I believe @d33bs is working on this! My understanding is that it is almost done. @d33bs - can you comment?

[shntnu]

That’s fantastic - let us know when you get the chance @d33bs.

[gwaybio]

Current status in #213 FWIW (in case you're curious @shntnu !)

[d33bs]

Hi @shntnu and @gwaybio - I feel like the best thing to do would be for me to close #213, taking into account the performance improvements enabled via #219 from @bunnech . I'd love to assist with ongoing efforts here once the stub is in place.

[gwaybio]

Perfect! Ok, here's how I propose we move forward:

From @shntnu:

take @bunnech's script, clean it up a bit, and create a prototype that will help us think through how we can perfect it over time. @bunnech already has code she is willing to contribute (as a stub, but she might not have the bandwidth to take it all the way through right now)

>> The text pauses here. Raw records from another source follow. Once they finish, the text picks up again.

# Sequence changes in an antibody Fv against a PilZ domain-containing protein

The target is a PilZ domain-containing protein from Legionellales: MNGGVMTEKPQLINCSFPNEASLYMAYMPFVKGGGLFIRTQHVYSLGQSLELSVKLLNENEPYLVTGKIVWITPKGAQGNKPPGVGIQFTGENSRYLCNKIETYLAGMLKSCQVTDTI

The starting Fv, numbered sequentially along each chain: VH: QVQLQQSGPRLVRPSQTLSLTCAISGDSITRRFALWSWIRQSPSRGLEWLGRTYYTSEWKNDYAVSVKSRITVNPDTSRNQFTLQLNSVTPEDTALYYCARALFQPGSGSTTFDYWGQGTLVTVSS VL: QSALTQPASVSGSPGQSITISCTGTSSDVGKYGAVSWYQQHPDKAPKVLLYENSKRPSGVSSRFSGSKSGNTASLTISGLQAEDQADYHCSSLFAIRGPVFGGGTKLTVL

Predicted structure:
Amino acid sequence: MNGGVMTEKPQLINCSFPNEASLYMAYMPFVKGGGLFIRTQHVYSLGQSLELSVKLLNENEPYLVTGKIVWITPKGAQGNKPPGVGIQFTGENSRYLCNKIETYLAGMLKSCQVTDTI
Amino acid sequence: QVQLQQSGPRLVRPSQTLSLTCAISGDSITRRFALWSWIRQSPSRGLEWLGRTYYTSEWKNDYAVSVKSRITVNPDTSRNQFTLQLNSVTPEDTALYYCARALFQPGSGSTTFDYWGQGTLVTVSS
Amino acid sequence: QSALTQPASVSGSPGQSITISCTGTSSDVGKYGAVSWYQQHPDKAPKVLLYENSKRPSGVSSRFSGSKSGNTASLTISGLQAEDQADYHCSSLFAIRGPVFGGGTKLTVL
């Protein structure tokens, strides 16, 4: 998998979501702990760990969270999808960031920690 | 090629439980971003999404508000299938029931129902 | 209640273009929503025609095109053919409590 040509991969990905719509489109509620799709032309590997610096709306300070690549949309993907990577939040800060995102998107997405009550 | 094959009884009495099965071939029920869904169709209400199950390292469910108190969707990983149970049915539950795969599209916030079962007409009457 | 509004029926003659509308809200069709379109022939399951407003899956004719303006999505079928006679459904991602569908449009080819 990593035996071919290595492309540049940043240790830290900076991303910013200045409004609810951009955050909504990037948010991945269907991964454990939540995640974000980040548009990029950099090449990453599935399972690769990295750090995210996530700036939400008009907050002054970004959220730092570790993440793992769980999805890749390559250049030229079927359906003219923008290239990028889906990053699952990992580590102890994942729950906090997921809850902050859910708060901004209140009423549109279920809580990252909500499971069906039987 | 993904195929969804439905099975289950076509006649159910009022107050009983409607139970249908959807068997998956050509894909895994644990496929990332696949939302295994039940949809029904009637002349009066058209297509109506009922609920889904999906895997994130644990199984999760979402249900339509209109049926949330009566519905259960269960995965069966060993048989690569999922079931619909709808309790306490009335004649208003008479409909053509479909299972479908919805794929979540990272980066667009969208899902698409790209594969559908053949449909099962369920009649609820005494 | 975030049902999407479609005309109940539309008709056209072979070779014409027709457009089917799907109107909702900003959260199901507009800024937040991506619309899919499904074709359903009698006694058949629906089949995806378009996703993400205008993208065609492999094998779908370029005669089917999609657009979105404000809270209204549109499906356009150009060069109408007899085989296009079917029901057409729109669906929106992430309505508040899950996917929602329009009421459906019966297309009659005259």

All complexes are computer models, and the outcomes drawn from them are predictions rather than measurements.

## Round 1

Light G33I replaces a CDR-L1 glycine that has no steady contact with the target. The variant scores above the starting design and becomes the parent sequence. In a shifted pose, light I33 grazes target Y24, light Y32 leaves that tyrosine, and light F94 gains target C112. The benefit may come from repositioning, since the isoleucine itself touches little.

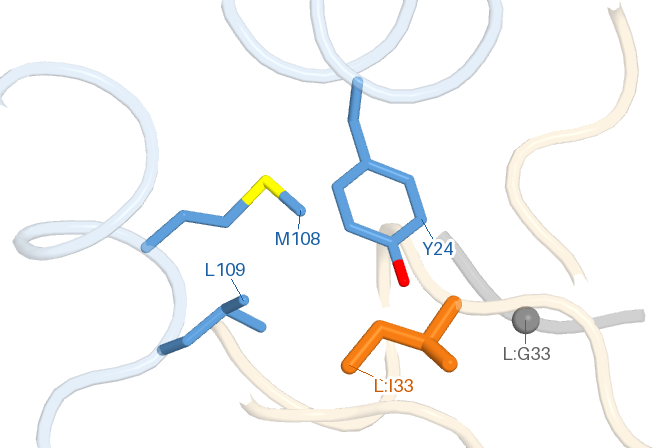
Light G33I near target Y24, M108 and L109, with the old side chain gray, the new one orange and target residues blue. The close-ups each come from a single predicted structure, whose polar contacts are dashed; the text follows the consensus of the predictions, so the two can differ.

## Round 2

Sounds great. @bunnech is this something you can take on? Can you file a pull request adding your prototype?

From @d33bs:

I'd love to assist with ongoing efforts here once the stub is in place.

Sounds good! I bet that once @bunnech posts the prototype, you can take charge and apply your learnings from #213 (especially in regards to testing) to take this through to merge.

[bunnech]

Yes, sounds good to me. I will add @d33bs as a co-author to the PR already. Will prepare something later today!

[gwaybio]

@d33bs - should we close this issue?

[d33bs]

@gwaybio - yes, I feel this can be closed. I think the work which @bunnech added is great and covers things well. Additionally, the work happening in cytomining/CytoTable#5 (among others) will hopefully add additional capabilities in the near future.